Encabezados por la británica British American Tobacco (con marcas internacionales como Lucky Strike), los demandantes incluyen a Japan Tobacco International, Imperial Tobacco (Cohiba o Golden Virginia) y Philip Morris (Marlboro, L&M o Chesterfield).

"Al menos una mayoría de este tribunal opina que la ley no es contraria (a la Constitución de Australia)", afirmaron los jueces, que presentarán sus argumentaciones en una fecha posterior.

Las compañías no podrán recurrir la sentencia y tendrán que empezar a empaquetar el tabaco en cajetillas de color verde oliva, con tipografía homogénea y en letra pequeña la marca, a partir de la fecha de entrada en vigor de la nueva ley.

Además, las advertencias sanitarias con tumores cancerígenos y bebés enfermos que ocuparán el 75 % de la parte frontal de los envoltorios y el 90 % de la posterior.
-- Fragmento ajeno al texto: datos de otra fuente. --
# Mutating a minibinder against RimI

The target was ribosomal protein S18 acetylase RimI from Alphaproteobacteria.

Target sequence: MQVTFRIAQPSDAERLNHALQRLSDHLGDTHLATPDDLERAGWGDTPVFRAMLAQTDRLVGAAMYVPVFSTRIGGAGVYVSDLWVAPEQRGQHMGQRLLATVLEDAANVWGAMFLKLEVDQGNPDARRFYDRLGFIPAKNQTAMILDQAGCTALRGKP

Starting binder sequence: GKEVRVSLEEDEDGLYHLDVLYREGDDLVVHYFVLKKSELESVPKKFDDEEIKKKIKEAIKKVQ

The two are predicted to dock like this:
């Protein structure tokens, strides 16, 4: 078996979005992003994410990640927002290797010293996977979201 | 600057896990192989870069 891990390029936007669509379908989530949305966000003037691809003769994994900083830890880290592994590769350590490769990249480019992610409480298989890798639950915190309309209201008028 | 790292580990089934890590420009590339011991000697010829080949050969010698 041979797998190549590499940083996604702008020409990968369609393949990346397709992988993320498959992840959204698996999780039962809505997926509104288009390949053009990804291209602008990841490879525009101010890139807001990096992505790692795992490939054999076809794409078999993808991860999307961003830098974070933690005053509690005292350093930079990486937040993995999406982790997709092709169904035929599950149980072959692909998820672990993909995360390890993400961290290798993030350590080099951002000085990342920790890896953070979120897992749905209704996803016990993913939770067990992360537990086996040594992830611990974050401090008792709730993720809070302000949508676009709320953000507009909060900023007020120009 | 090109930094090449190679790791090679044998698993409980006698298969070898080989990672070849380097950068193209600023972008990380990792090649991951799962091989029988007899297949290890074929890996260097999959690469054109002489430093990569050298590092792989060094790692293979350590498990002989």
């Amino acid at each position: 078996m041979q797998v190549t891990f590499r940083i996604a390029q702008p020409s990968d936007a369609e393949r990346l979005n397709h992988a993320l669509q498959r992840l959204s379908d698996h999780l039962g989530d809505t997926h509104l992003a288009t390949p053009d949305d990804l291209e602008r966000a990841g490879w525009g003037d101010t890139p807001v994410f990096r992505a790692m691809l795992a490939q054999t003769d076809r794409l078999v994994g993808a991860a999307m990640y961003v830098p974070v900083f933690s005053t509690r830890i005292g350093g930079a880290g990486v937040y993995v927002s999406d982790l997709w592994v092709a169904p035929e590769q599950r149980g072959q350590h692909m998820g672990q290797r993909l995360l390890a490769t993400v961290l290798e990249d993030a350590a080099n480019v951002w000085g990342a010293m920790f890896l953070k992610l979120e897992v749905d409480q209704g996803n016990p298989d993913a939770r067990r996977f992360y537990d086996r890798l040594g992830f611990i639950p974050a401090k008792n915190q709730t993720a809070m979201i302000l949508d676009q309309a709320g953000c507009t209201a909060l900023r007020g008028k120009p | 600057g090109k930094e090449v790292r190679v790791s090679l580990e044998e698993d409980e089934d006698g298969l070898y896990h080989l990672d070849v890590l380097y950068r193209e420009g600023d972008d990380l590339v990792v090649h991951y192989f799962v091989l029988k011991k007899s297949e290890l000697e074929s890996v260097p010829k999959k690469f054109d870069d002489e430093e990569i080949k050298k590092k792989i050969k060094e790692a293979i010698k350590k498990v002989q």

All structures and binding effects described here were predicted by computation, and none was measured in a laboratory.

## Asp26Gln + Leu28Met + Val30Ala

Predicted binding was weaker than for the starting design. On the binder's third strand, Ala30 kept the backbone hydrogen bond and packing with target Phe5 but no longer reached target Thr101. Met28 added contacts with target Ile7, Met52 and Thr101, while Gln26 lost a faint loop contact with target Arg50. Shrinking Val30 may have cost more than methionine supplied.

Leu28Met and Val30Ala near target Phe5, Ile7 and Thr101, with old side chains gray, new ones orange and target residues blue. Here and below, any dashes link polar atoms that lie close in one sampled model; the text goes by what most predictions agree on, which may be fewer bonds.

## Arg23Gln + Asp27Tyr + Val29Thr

Uno de los más firmes defensores de la ley es la fiscal general australiana, Nicola Roxon, exministra de Sanidad y cuyo padre murió de cáncer de esófago provocado por el tabaco cuando ella tenía 10 años.

"Es un hito para el control del tabaco en el mundo. Otros países podrían considerar ahora tomar medidas parecidas", declaró Roxon.

Tras conocer el veredicto, el presidente del Consejo de Tabaco y Salud, Mike Daube, afirmó que se trata de "una victoria masiva para la salud pública" y "la peor derrota de la industria tabacalera mundial".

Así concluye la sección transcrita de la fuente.